▶ _Problem to solve_
Somewhere below are a line with "Designer: It probably" and a later line with "Interviewer: The binder's". Output exactly those lines and all lines between them.

▶ _Data in this exercise_
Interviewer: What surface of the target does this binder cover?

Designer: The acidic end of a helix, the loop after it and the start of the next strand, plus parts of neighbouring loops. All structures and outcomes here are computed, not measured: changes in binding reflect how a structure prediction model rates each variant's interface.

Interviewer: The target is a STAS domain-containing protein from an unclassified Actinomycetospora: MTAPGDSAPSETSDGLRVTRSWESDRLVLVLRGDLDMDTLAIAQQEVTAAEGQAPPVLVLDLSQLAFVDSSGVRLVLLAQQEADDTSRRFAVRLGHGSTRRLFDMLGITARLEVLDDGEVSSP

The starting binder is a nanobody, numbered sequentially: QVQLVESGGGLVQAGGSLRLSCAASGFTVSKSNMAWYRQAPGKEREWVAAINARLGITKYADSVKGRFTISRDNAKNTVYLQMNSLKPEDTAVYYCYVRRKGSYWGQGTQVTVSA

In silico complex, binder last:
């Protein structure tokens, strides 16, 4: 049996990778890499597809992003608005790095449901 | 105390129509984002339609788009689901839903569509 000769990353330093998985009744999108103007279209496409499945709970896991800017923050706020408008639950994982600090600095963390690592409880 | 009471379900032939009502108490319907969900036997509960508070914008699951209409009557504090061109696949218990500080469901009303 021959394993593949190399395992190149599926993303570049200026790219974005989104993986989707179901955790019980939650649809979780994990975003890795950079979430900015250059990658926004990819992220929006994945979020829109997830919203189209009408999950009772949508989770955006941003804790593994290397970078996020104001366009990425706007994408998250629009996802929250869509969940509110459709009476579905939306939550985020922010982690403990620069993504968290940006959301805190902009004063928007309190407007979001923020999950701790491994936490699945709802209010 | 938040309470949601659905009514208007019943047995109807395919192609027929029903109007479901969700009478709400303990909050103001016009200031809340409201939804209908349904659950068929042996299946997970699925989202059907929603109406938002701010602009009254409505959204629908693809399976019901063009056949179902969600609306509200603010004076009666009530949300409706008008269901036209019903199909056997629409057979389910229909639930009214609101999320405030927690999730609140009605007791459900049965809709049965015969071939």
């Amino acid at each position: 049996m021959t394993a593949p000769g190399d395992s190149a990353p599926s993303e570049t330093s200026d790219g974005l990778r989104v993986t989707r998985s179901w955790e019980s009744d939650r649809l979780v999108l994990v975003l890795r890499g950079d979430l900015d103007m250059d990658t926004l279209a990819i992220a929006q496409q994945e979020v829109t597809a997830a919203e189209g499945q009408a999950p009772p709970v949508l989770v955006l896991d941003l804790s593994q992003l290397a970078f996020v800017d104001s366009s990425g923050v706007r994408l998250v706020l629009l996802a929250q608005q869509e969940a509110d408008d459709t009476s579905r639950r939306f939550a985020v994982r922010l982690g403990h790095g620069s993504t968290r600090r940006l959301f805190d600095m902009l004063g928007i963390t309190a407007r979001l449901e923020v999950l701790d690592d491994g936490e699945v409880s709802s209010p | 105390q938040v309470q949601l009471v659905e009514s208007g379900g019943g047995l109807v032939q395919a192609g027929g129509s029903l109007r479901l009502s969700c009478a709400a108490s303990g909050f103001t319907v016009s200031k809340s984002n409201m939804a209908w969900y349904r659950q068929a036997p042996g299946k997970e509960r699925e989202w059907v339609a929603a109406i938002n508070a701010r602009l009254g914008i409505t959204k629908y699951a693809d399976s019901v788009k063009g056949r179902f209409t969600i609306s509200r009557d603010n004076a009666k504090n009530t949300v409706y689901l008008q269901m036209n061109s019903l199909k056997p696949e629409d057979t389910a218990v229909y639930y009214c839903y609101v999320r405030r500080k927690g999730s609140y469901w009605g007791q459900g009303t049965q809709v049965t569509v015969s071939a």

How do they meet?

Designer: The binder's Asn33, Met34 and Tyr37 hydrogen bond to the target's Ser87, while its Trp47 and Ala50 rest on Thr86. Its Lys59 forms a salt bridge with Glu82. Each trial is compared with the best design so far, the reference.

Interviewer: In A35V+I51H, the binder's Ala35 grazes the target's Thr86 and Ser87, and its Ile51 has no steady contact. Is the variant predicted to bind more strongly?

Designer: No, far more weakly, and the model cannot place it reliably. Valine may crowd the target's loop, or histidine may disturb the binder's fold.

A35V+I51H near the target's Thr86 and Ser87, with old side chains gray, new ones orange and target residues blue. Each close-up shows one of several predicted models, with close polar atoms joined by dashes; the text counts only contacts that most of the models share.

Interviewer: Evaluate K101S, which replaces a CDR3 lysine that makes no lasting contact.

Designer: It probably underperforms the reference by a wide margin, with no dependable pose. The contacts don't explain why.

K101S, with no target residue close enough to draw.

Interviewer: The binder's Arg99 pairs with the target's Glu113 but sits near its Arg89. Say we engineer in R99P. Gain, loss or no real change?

--

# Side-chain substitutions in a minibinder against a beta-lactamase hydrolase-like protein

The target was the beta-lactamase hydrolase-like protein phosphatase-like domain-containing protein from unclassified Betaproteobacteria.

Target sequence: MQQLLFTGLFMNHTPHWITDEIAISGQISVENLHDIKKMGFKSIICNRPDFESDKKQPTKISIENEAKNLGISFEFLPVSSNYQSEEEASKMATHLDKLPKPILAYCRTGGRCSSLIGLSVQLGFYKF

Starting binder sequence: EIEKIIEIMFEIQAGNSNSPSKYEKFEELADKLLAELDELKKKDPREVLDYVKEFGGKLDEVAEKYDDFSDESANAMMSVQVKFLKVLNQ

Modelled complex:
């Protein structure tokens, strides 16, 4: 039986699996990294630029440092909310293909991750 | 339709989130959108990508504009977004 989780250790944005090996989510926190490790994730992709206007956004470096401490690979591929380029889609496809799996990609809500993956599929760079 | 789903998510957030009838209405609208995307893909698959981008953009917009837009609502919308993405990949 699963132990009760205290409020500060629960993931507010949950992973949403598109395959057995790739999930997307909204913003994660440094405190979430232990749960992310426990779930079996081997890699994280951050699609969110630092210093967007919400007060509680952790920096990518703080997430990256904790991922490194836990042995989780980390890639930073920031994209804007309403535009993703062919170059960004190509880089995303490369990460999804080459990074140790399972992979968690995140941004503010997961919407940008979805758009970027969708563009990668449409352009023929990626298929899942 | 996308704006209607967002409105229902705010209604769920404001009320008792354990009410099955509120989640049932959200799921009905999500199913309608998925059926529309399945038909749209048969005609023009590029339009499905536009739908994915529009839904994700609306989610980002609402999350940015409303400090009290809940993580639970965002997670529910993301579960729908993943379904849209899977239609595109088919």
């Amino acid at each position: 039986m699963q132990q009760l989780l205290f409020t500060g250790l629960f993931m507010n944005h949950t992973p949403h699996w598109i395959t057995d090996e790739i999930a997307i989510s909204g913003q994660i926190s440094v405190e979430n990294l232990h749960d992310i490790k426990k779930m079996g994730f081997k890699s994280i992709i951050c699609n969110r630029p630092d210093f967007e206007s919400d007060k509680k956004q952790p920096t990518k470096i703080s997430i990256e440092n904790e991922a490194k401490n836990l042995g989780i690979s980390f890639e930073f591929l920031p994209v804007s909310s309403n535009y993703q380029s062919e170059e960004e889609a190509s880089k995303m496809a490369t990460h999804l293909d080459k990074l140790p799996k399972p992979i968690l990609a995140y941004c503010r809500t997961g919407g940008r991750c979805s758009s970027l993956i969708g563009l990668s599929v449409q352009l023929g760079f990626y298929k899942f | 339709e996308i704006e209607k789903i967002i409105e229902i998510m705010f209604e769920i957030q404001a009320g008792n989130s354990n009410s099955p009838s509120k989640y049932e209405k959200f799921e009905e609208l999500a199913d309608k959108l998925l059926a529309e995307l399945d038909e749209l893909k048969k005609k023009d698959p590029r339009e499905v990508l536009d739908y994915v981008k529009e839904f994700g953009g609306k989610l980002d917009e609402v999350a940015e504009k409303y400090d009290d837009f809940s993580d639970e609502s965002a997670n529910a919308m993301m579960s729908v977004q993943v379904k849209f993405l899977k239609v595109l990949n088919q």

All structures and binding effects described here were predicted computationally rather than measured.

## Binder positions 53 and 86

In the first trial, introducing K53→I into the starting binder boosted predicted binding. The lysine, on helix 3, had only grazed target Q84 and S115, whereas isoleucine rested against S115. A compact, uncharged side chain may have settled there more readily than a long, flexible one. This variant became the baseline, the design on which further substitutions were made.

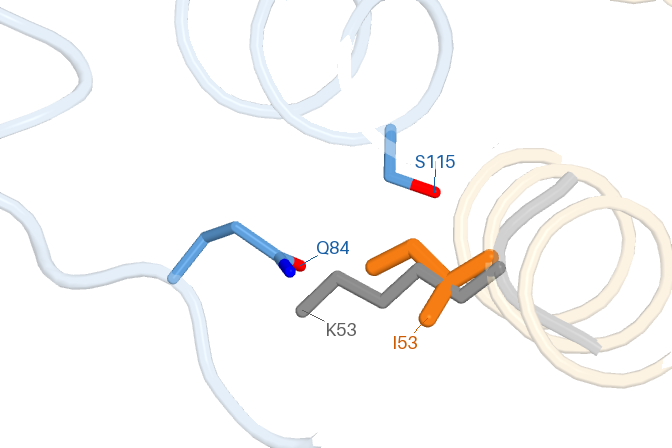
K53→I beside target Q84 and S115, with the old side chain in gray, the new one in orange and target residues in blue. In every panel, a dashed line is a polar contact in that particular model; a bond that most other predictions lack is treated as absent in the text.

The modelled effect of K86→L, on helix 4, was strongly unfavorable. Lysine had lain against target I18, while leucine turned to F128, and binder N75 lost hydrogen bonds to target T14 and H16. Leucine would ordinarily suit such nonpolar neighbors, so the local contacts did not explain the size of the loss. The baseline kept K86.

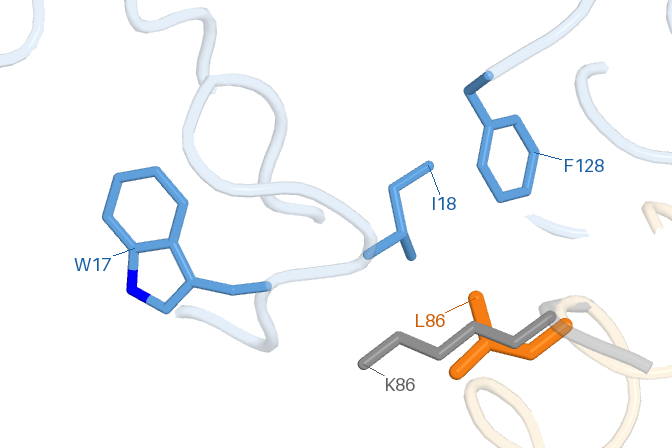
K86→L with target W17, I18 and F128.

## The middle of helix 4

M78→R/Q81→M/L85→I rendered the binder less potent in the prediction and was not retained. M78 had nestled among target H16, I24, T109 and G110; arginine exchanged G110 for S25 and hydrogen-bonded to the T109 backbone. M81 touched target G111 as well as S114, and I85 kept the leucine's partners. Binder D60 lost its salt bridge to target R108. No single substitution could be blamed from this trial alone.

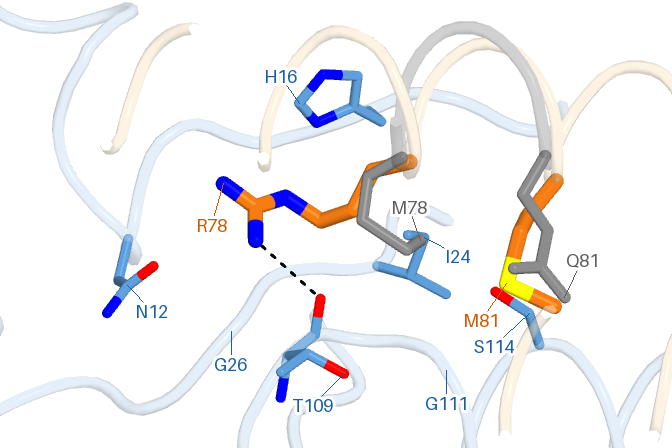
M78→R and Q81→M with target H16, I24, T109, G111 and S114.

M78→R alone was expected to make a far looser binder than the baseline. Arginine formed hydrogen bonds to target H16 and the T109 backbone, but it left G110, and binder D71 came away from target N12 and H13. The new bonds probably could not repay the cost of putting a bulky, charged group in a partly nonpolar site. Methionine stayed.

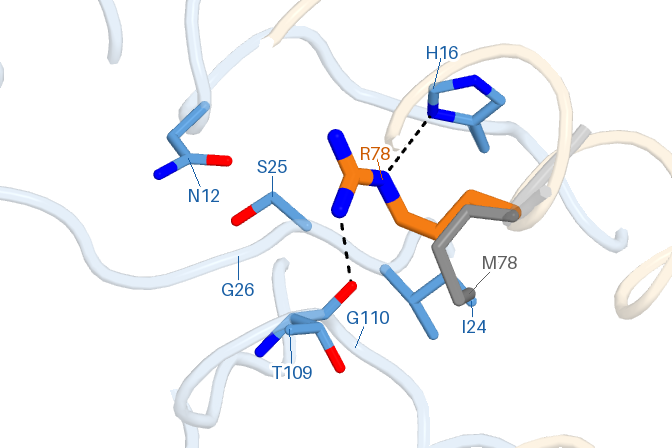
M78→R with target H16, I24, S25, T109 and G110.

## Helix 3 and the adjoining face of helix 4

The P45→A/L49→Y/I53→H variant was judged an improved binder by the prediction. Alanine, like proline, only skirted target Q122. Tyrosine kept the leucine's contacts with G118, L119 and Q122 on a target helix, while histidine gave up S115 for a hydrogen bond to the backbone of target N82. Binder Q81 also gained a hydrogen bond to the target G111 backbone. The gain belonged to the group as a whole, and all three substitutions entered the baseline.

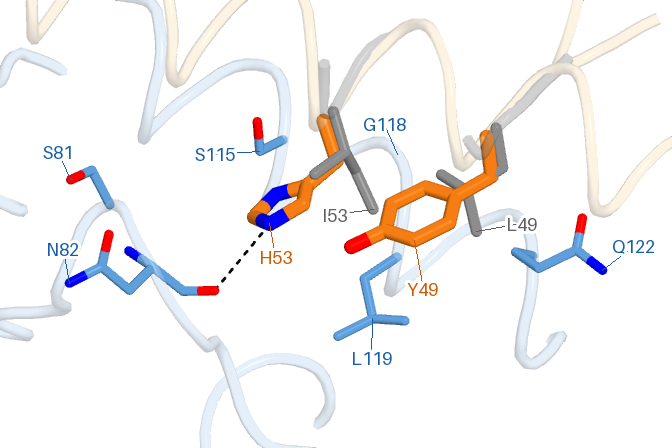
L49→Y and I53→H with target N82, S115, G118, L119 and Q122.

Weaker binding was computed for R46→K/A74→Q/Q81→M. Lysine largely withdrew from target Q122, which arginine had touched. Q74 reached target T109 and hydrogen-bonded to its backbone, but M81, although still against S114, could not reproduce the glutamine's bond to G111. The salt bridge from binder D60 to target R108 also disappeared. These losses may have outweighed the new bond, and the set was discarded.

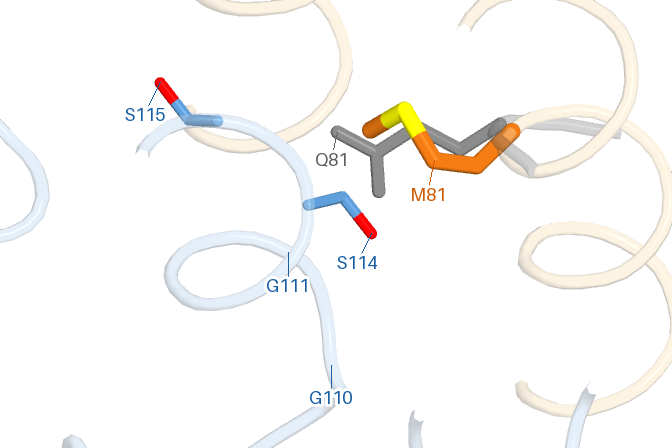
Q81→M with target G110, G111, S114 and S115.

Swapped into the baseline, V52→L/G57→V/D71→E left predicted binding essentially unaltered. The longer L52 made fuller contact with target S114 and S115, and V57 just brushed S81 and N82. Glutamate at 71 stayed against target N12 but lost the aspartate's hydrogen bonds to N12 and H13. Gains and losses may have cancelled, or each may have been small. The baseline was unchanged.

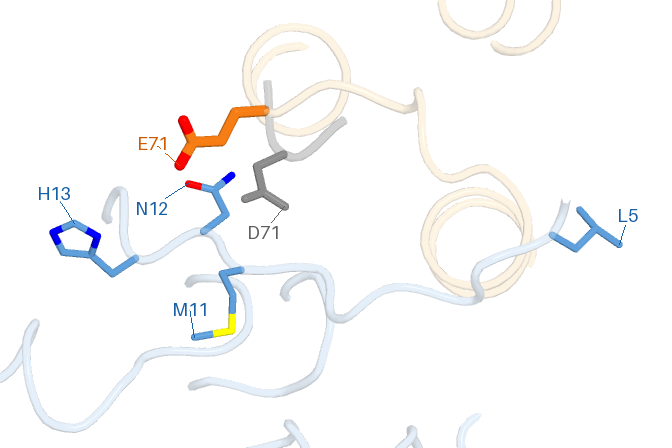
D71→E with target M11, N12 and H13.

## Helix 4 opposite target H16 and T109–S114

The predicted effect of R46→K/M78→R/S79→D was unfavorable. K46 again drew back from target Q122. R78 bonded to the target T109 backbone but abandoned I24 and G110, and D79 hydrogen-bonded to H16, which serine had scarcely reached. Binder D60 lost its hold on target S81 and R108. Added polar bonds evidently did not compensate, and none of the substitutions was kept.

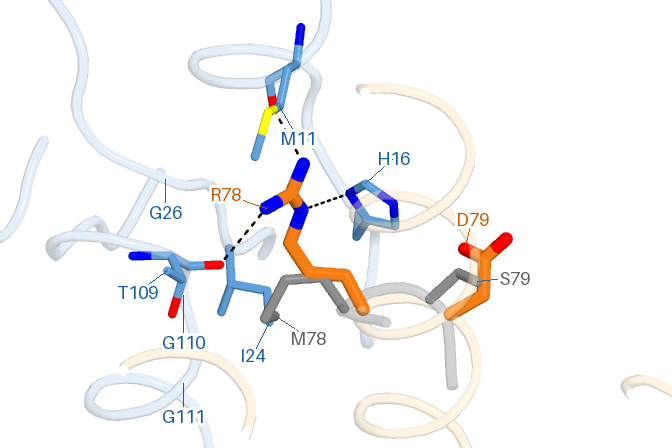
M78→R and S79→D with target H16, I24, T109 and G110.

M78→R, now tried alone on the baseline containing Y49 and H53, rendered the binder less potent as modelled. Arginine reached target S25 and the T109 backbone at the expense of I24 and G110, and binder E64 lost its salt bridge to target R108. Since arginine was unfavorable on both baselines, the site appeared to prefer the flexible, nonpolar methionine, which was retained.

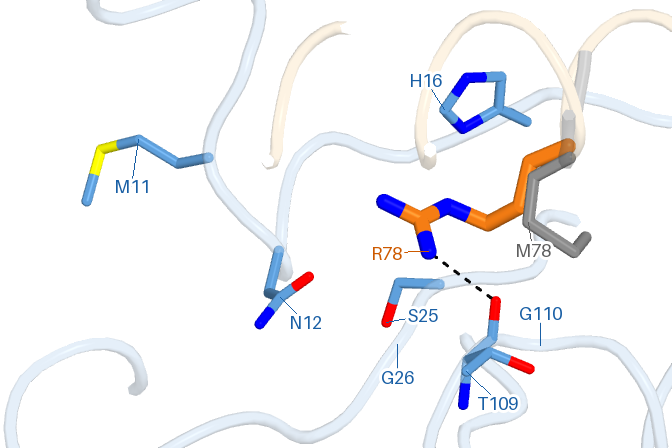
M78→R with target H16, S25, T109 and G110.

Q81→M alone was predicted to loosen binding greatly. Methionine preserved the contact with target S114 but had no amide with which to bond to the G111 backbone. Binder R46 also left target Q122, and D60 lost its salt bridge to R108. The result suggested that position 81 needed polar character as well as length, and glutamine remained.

▶ _Exercise output_
Designer: It probably underperforms the reference by a wide margin, with no dependable pose. The contacts don't explain why.

K101S, with no target residue close enough to draw.

Interviewer: The binder's Arg99 pairs with the target's Glu113 but sits near its Arg89. Say we engineer in R99P. Gain, loss or no real change?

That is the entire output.